_Aim of the exercise_: Gather up every line from the entries below that uses the word "bulk".

_Data extracts_:
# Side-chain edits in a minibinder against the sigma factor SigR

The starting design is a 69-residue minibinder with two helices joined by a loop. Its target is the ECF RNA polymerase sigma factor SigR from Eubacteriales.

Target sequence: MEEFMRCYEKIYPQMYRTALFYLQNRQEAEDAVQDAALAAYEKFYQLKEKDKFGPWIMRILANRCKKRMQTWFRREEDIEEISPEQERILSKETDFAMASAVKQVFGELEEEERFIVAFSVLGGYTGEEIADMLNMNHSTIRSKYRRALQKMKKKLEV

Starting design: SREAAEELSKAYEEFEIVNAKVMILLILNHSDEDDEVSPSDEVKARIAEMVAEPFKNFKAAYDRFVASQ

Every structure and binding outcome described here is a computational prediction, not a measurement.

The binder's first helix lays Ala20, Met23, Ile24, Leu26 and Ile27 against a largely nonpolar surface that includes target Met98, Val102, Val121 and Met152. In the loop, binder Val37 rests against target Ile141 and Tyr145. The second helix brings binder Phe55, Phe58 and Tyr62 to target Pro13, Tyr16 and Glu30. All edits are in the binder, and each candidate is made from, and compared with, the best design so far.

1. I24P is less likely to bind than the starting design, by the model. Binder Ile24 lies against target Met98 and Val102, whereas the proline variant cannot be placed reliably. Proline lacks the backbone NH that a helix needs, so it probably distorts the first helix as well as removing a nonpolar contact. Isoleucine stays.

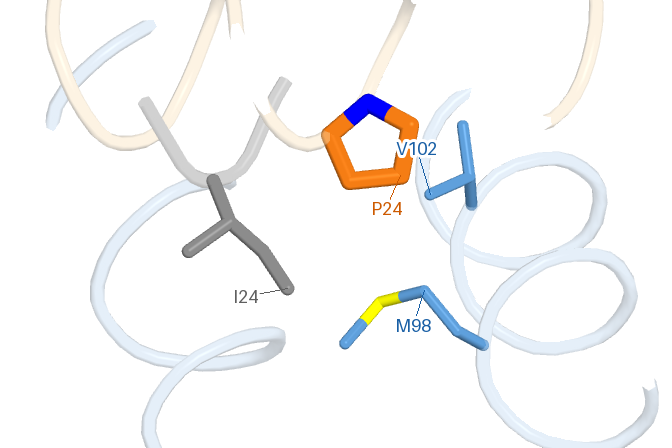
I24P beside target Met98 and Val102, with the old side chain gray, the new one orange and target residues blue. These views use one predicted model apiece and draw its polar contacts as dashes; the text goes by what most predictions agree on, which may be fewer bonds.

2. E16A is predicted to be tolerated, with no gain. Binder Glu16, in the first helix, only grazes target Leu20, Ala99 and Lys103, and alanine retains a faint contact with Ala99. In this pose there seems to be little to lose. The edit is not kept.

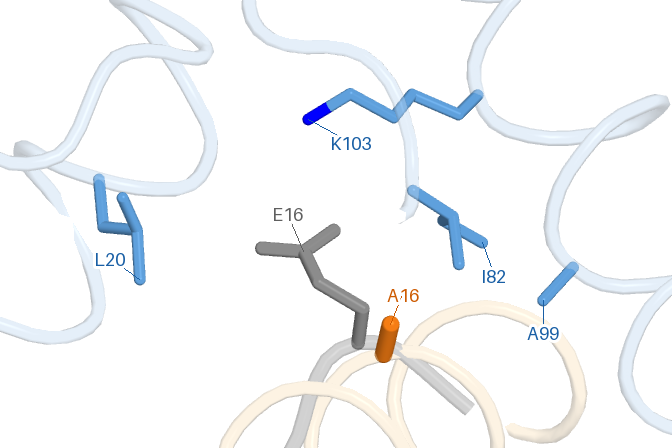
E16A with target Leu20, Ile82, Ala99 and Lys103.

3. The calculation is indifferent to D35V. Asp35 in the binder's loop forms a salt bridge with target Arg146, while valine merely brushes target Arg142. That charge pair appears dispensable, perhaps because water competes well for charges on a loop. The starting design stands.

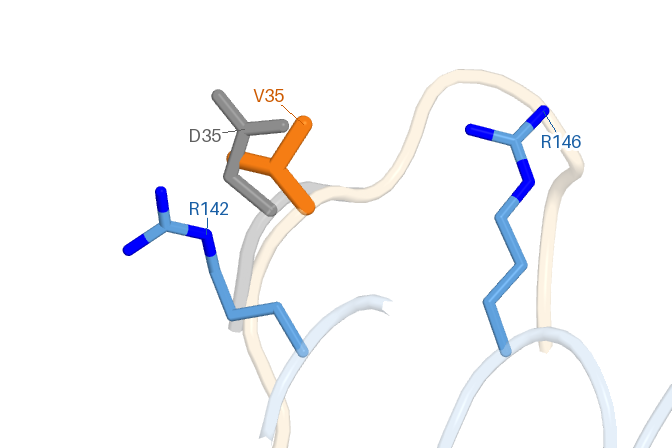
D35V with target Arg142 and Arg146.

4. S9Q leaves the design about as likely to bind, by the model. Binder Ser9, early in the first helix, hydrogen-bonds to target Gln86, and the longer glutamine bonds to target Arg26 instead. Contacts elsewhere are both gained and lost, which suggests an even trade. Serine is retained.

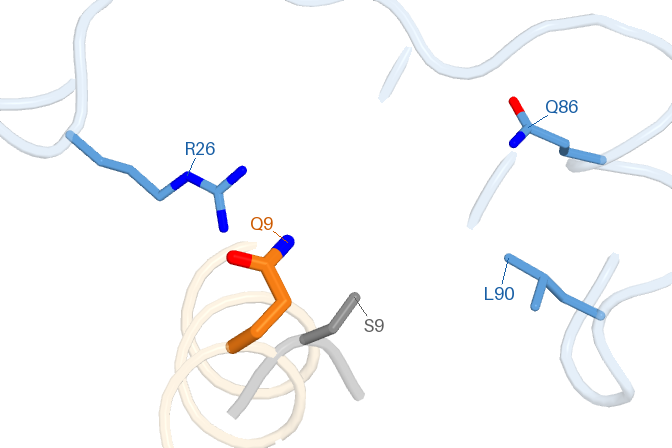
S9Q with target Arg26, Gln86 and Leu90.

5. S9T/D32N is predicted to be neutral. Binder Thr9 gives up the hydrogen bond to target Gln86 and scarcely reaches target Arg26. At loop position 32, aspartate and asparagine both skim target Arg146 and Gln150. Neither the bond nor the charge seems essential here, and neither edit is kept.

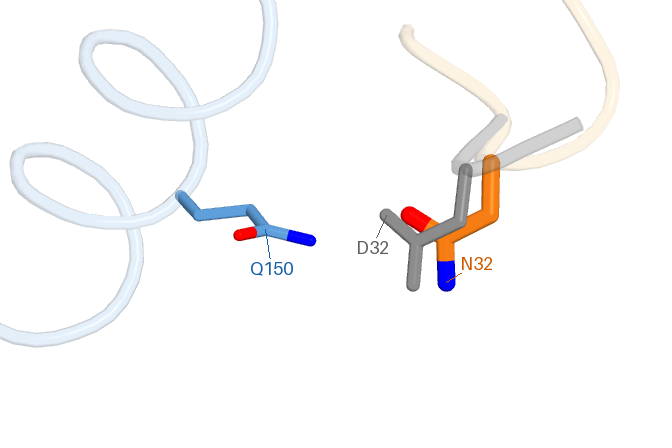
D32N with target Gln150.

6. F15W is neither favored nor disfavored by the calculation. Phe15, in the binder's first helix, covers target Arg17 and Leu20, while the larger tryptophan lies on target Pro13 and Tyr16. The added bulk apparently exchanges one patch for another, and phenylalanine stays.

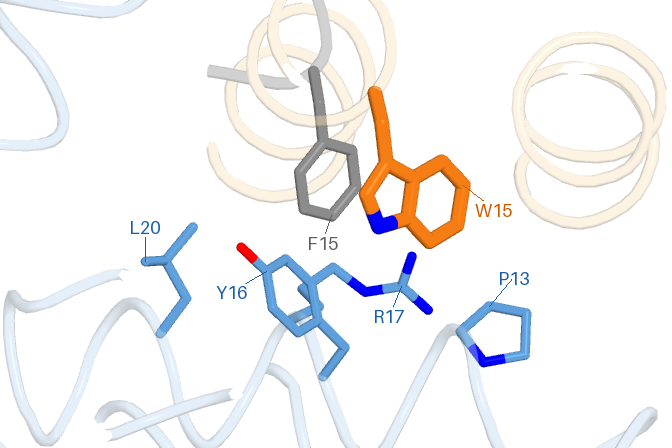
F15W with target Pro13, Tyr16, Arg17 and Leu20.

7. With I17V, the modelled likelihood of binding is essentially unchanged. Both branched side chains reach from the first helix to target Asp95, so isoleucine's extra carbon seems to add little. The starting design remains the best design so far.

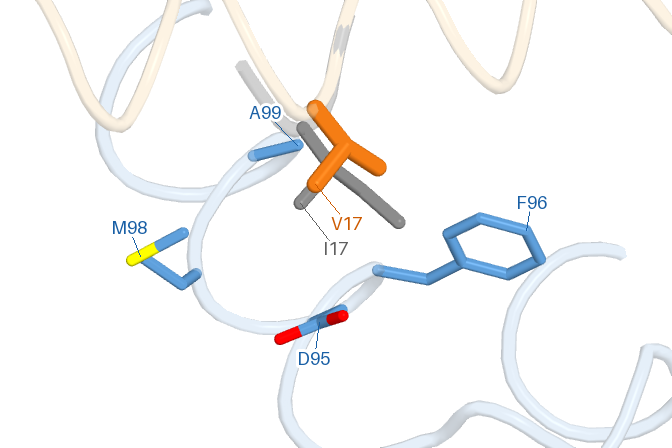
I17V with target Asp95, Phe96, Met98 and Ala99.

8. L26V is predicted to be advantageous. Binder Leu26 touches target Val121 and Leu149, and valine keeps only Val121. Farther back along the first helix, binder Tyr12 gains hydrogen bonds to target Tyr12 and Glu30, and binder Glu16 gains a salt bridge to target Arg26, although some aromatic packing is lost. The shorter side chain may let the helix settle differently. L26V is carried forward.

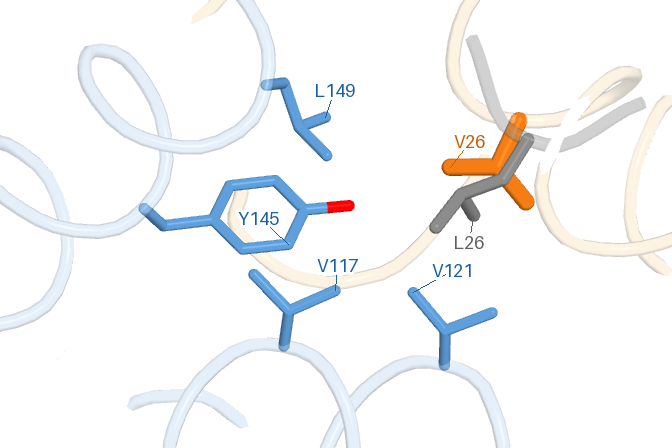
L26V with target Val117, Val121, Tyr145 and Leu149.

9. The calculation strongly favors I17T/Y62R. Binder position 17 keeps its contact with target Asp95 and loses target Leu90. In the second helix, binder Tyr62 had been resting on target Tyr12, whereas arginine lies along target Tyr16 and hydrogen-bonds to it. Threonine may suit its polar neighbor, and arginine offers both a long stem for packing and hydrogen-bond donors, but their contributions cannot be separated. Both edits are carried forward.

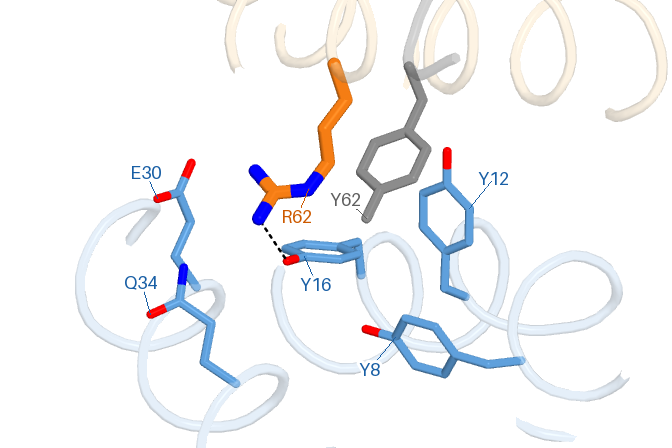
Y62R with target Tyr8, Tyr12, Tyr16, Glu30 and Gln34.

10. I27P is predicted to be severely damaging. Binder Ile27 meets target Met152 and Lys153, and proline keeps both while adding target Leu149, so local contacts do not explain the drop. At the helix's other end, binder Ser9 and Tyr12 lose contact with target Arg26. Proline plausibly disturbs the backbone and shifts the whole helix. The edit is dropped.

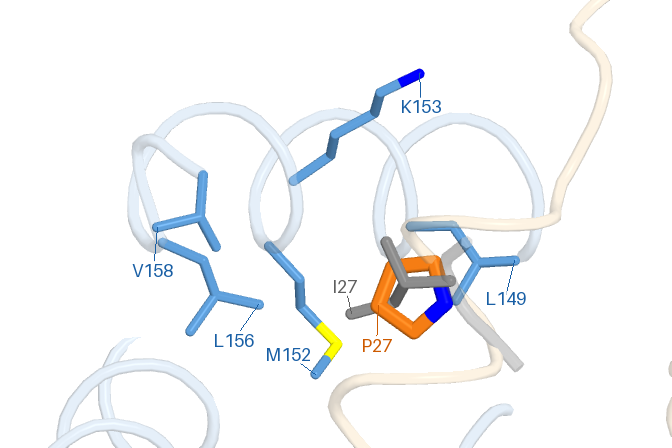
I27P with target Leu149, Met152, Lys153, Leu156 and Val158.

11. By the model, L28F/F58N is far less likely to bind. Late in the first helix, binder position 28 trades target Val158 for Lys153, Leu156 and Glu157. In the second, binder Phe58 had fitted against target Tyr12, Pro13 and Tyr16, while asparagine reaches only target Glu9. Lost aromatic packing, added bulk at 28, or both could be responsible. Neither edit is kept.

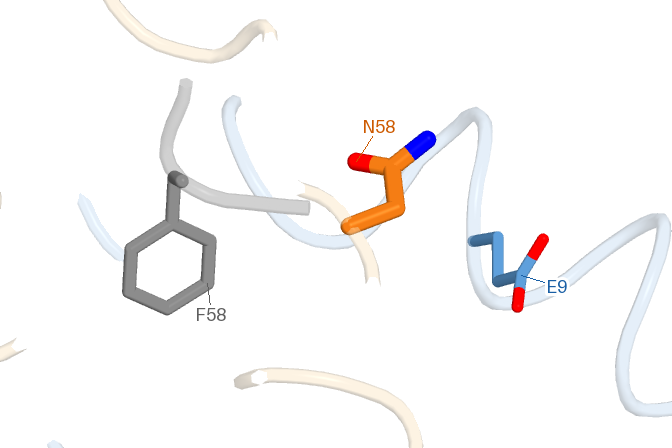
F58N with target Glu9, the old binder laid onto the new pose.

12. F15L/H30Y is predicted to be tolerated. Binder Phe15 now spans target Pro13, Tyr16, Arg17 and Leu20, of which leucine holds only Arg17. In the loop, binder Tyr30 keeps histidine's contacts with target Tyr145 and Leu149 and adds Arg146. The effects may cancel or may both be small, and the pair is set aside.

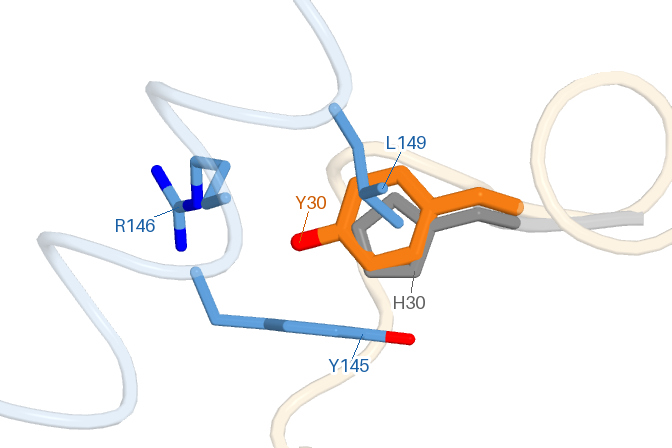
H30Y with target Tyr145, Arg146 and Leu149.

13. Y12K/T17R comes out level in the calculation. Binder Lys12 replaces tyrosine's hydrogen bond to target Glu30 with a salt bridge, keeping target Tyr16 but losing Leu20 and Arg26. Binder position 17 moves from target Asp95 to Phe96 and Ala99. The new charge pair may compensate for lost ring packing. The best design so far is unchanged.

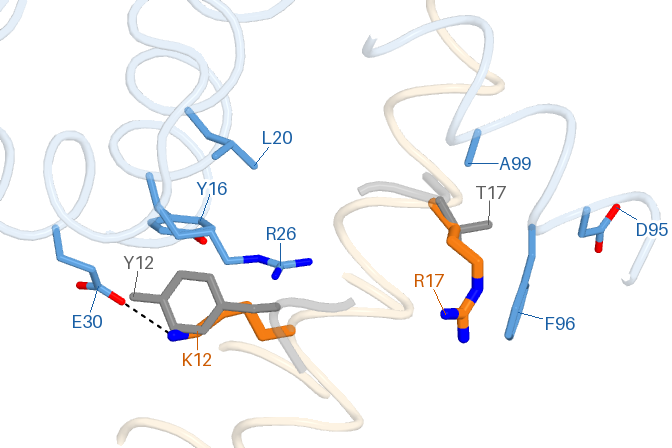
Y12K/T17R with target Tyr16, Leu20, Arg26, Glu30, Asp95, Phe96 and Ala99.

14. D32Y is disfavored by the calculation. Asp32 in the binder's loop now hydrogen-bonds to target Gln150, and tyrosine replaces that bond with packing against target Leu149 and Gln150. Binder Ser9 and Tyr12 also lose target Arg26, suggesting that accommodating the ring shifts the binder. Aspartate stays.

_Task output_:
6. F15W is neither favored nor disfavored by the calculation. Phe15, in the binder's first helix, covers target Arg17 and Leu20, while the larger tryptophan lies on target Pro13 and Tyr16. The added bulk apparently exchanges one patch for another, and phenylalanine stays.
11. By the model, L28F/F58N is far less likely to bind. Late in the first helix, binder position 28 trades target Val158 for Lys153, Leu156 and Glu157. In the second, binder Phe58 had fitted against target Tyr12, Pro13 and Tyr16, while asparagine reaches only target Glu9. Lost aromatic packing, added bulk at 28, or both could be responsible. Neither edit is kept.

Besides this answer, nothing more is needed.